Bichette could have easily taken over third base. That would have pushed McMahon, who was acquired in a trade last season, to a bench role. The lineup would have been stronger with all three players rather than without Chisholm.
McMahon is earning significant money to man third base. But elite production matters more than positional fit when October arrives.
The remaining gaps in the Bronx
With Chisholm’s future seemingly decided, the Yankees can now focus on filling other roster holes. The most glaring need sits in left field. Cody Bellinger remains unsigned as free agency drags on. Jasson Dominguez and Spencer Jones are options but are unproven at the major league level.
The Yankees also need starting pitching depth. Gerrit Cole, Carlos Rodon and Clarke Schmidt are all recovering from elbow surgeries. The recent trade for Ryan Weathers from the Marlins helped. More arms would not hurt.

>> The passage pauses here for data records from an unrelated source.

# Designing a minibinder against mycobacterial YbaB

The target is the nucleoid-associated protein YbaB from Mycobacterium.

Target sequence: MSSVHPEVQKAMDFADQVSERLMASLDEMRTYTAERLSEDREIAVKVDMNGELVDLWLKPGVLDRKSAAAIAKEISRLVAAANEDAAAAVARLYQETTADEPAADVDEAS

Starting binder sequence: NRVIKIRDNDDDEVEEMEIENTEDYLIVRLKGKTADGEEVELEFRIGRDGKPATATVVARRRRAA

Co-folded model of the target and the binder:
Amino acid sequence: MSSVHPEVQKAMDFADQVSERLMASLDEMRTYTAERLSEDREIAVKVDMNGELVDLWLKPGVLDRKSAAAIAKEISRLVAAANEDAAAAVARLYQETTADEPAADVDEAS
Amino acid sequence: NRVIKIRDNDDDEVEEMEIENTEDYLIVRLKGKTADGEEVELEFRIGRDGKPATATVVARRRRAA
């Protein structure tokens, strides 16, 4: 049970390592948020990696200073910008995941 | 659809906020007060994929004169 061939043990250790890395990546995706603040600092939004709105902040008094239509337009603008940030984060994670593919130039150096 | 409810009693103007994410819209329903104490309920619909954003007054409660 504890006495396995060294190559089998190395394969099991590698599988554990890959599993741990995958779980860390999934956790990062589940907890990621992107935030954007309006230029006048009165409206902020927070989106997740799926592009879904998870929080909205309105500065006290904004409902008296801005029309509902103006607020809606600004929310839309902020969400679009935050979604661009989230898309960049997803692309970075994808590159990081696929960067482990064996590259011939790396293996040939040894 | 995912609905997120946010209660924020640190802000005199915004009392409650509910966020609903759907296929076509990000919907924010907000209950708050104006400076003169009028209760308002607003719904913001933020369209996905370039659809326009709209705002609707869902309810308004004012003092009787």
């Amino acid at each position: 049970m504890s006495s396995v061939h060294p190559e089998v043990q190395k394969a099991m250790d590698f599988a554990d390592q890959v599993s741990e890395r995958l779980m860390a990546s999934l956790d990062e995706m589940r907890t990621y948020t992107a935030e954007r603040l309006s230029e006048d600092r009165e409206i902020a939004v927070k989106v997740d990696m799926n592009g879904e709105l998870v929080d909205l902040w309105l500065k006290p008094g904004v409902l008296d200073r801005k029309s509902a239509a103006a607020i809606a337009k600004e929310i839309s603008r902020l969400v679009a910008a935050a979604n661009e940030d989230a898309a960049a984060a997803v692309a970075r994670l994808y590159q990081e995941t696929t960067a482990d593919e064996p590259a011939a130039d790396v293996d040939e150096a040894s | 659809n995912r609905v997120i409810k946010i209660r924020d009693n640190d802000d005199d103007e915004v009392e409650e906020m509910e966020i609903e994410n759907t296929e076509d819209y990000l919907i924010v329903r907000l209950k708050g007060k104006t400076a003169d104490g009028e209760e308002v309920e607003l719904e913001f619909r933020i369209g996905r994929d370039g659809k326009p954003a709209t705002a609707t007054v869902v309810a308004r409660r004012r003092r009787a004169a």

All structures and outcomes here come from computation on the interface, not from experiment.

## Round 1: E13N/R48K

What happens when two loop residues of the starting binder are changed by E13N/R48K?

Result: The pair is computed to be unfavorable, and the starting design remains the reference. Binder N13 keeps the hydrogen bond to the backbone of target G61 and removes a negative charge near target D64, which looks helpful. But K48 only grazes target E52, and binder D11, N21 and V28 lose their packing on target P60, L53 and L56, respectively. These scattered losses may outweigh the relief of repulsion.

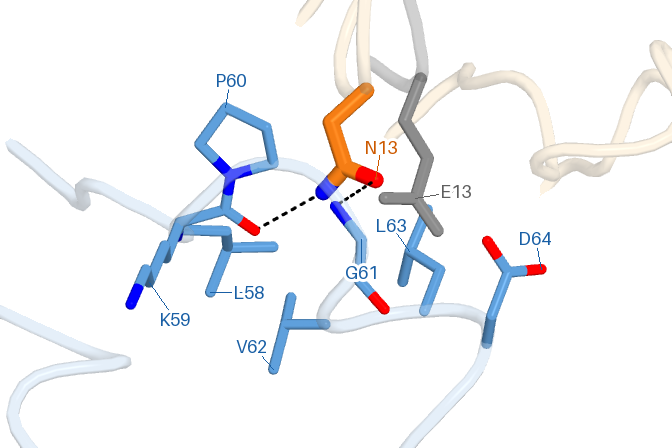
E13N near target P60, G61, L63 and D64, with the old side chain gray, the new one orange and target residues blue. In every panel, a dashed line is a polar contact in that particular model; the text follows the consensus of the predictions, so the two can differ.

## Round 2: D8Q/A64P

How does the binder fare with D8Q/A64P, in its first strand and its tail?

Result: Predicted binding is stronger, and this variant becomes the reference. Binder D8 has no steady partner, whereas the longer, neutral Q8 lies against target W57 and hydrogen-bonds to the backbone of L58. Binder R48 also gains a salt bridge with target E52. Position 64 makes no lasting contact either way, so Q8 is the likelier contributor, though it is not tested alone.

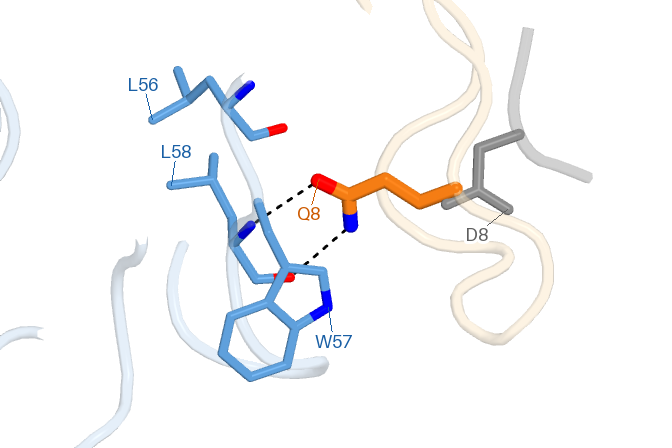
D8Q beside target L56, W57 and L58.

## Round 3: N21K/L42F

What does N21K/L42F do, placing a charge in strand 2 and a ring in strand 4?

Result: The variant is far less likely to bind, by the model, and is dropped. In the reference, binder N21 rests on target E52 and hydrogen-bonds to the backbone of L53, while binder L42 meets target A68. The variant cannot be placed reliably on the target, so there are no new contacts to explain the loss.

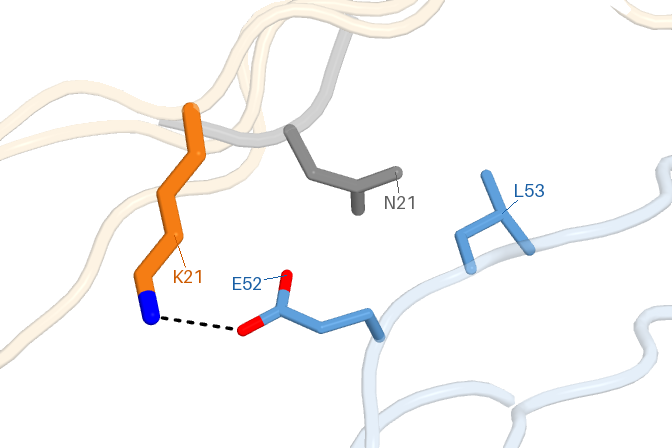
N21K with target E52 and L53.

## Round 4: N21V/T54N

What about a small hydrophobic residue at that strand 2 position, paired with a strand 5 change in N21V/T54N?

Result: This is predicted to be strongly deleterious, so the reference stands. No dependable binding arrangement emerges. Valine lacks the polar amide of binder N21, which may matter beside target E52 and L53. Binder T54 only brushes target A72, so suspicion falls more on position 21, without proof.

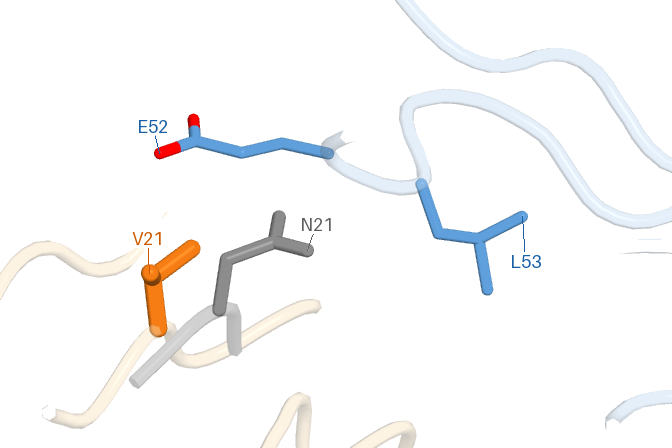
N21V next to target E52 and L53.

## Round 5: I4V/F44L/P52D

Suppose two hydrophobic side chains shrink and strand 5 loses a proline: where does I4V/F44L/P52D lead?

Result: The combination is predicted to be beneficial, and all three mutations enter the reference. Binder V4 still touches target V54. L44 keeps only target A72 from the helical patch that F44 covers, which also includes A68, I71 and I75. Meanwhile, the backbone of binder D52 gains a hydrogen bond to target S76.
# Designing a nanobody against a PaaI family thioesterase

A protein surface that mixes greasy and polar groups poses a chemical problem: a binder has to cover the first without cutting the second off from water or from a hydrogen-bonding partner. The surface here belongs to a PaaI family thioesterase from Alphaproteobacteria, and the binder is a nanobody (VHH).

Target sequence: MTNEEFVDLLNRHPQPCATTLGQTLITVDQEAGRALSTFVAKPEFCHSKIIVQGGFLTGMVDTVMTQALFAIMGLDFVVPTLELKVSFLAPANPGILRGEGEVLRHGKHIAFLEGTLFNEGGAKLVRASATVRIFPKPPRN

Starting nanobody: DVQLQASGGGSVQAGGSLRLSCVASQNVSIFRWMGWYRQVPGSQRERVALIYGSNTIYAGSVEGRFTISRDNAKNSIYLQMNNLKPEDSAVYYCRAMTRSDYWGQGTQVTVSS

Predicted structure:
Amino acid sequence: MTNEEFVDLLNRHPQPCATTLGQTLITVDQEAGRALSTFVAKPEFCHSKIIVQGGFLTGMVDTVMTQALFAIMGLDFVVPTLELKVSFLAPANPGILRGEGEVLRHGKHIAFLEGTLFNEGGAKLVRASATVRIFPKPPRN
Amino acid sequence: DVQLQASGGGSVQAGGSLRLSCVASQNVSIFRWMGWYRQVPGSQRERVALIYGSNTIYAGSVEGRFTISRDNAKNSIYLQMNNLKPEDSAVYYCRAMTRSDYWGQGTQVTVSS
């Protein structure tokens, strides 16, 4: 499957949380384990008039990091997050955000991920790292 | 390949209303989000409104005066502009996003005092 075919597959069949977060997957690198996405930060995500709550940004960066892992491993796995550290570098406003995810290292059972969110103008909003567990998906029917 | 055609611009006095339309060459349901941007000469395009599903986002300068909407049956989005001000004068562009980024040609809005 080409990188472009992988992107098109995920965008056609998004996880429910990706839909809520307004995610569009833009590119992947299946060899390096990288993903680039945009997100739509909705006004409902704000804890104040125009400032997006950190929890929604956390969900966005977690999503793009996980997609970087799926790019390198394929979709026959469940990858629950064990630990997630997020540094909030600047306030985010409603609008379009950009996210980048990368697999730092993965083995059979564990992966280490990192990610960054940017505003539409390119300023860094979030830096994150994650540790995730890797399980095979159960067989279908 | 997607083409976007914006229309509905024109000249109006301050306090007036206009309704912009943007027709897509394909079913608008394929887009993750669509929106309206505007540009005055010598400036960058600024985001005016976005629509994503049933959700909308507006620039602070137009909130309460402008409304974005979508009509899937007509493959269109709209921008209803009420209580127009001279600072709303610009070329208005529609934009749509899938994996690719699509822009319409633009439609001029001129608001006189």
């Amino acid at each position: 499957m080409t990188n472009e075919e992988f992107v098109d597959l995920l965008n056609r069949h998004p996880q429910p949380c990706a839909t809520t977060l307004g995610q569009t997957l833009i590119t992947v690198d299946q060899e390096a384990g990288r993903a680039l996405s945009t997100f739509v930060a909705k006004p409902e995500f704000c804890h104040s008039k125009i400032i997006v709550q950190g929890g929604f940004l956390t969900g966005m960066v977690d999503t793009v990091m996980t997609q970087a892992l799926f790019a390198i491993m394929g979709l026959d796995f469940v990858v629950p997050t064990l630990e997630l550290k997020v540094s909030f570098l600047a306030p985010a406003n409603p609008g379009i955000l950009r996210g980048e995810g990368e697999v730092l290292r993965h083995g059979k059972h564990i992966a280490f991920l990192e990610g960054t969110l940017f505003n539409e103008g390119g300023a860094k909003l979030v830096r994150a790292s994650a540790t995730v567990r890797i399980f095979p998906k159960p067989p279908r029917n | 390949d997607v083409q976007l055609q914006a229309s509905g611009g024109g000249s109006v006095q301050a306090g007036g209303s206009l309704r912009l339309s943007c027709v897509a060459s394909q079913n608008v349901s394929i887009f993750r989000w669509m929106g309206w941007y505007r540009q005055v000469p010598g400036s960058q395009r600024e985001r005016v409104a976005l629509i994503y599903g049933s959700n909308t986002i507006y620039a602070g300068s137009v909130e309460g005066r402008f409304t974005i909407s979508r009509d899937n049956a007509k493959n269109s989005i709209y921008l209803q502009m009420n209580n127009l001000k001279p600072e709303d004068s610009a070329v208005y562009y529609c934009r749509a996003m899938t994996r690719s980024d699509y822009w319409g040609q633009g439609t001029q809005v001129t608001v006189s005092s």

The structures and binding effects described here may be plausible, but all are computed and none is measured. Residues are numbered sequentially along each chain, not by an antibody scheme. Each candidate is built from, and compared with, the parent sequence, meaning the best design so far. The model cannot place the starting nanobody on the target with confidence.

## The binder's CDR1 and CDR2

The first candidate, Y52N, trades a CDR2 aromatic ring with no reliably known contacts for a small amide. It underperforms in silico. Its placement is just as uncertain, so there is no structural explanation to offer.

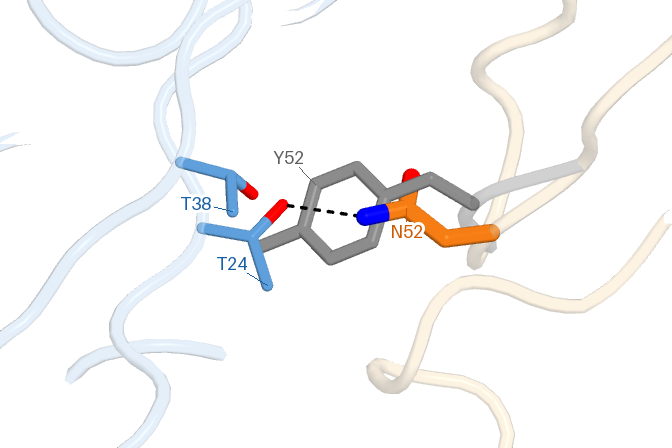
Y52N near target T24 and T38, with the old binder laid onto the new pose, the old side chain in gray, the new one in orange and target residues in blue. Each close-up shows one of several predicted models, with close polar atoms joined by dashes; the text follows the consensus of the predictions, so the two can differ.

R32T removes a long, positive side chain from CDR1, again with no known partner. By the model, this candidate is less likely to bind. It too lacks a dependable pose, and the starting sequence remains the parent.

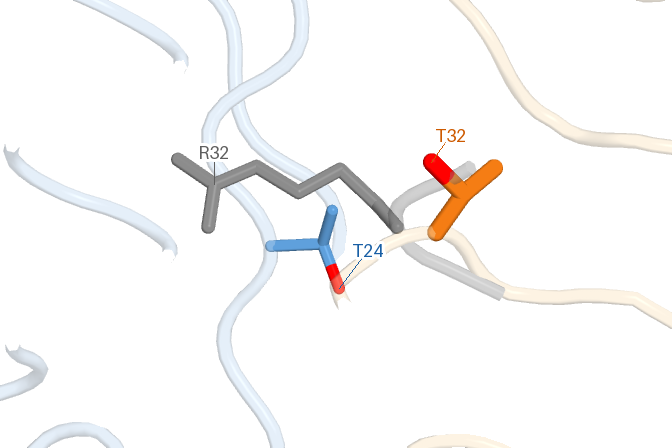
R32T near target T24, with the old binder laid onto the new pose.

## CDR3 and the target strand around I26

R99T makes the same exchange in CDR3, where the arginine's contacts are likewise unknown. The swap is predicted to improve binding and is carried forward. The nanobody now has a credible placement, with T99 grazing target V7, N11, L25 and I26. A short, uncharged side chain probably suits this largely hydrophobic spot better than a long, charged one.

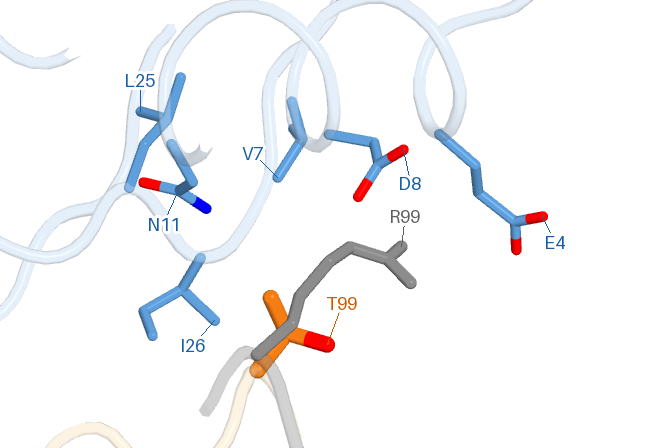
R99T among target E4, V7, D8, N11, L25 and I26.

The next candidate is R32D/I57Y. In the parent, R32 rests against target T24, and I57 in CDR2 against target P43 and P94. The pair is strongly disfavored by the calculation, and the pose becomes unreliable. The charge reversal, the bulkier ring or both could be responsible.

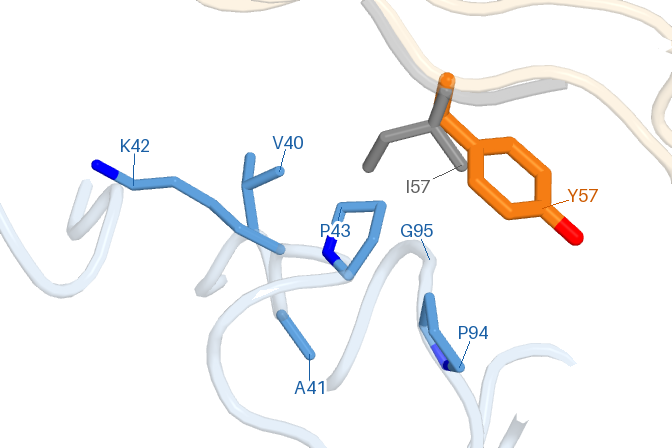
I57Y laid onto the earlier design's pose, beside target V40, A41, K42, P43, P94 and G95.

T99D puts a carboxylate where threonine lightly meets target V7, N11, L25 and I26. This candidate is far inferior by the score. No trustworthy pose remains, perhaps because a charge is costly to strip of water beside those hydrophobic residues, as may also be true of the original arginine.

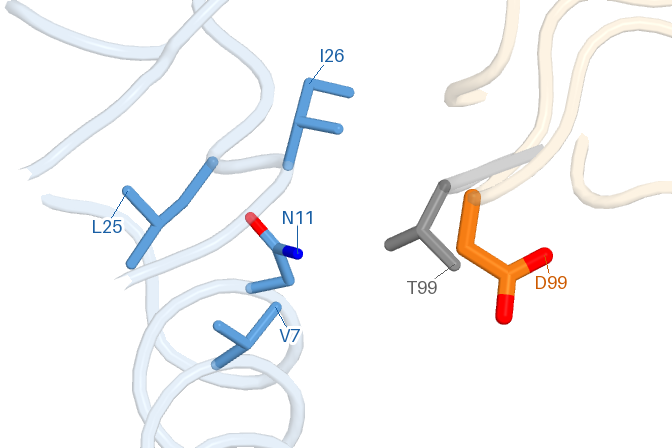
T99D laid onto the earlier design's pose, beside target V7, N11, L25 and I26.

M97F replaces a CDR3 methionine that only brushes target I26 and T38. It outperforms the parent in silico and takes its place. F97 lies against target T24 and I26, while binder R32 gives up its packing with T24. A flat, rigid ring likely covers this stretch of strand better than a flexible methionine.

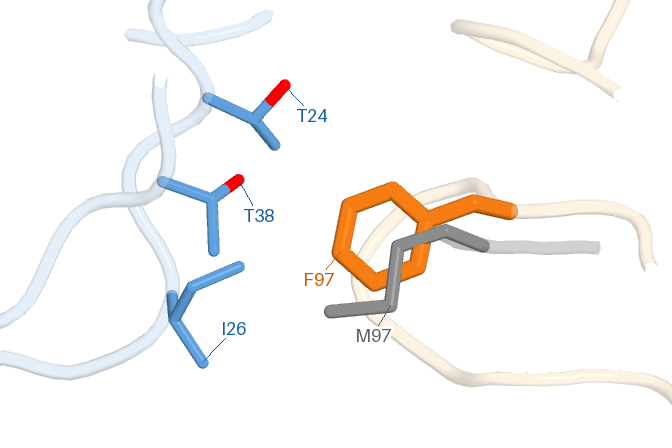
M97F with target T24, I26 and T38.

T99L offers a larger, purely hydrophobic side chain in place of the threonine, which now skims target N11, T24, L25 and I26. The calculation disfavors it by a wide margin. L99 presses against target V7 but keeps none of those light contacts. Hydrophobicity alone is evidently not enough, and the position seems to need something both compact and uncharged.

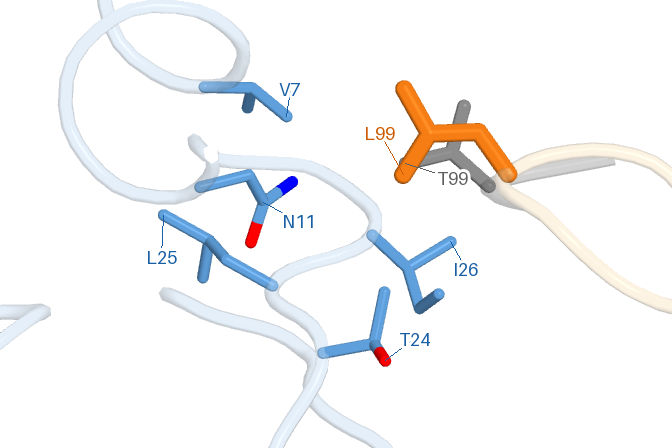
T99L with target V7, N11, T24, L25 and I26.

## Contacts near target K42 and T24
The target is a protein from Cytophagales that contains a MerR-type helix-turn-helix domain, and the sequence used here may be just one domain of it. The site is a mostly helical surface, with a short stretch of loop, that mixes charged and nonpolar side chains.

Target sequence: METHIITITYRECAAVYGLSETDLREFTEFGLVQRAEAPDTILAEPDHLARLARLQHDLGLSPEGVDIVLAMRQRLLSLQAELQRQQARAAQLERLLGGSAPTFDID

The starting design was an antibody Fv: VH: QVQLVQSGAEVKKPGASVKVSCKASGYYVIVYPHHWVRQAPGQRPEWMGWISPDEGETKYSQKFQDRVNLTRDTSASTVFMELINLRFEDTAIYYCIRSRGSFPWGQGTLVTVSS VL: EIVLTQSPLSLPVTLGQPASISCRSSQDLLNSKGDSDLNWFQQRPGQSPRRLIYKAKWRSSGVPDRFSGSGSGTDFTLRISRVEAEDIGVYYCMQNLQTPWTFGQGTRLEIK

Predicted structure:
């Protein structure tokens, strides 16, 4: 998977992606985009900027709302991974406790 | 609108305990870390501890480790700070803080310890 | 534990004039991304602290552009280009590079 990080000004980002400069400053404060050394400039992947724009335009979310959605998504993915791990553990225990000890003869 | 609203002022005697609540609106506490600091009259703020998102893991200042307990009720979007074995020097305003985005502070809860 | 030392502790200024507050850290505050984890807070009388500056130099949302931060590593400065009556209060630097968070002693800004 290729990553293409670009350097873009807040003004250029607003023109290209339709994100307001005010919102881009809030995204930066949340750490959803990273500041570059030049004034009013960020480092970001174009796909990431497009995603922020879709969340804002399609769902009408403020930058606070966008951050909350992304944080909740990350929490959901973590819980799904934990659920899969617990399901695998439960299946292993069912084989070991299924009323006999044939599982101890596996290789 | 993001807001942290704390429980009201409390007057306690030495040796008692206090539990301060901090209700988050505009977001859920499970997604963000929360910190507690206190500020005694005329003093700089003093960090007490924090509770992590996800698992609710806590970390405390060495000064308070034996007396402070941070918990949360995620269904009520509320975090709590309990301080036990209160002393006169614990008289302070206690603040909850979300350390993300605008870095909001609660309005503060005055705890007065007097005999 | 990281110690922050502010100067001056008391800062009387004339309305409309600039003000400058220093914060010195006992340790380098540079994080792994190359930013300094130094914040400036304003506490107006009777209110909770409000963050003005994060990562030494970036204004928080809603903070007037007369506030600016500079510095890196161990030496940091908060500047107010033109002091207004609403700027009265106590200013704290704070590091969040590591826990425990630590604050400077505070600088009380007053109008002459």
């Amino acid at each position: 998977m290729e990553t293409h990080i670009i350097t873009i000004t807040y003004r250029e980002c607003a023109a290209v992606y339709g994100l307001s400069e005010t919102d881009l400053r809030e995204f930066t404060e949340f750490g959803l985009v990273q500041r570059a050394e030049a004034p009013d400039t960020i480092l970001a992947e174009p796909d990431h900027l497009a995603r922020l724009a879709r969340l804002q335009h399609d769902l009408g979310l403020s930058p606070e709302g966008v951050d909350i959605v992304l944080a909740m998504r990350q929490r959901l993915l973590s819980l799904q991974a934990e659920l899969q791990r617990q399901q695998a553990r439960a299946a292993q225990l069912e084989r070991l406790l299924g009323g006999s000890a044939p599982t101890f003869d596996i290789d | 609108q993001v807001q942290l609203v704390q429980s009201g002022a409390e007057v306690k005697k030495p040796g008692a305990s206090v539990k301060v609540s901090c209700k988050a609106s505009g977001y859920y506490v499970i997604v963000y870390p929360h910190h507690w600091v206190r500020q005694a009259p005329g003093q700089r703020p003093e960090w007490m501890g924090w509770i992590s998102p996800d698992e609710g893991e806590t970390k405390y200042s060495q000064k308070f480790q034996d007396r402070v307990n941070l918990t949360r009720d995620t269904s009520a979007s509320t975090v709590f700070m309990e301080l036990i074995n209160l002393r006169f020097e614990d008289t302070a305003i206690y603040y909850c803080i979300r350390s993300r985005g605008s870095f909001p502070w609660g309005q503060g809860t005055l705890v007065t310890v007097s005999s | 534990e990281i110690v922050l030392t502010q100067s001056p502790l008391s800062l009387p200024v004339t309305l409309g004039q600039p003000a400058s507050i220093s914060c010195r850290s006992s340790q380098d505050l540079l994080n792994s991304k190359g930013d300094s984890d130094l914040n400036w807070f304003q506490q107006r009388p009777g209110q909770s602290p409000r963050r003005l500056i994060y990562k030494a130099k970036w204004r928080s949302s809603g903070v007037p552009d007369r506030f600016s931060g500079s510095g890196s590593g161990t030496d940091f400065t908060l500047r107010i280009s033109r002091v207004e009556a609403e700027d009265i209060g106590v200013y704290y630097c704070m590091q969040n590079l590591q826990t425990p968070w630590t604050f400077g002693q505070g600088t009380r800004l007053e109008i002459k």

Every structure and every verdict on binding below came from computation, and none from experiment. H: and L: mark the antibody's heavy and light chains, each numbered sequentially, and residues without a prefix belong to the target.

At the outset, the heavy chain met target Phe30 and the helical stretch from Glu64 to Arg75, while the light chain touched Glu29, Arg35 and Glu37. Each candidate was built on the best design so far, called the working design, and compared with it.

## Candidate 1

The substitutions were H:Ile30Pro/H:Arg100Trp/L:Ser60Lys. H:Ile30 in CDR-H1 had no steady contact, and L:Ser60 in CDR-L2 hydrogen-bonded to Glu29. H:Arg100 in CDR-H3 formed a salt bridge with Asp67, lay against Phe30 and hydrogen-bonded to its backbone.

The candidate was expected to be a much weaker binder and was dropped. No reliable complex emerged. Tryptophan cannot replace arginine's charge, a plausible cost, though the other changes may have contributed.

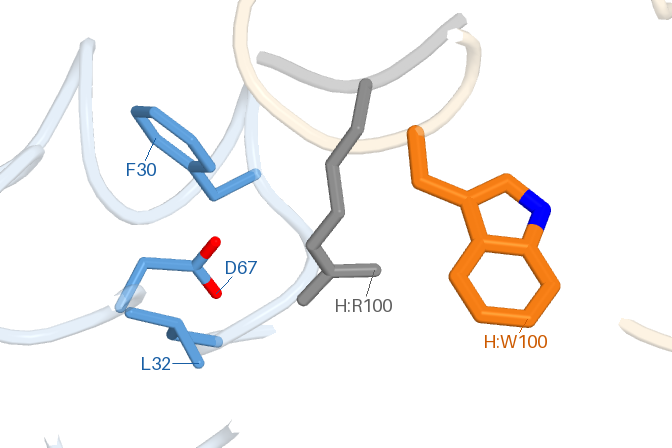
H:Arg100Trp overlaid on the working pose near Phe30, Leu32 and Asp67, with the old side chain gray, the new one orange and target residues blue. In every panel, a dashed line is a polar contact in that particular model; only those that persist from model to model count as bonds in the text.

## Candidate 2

Chisholm will anchor second base for at least one more season. Whether he returns beyond 2026 is a question for another day. But the trade speculation that dominated the winter? That chapter has officially closed.
He can use this contract year to play his way into a new deal. If he replicates his 2025 numbers, the Yankees may have no choice but to pay up. The alternative is watching him walk to a rival for nothing.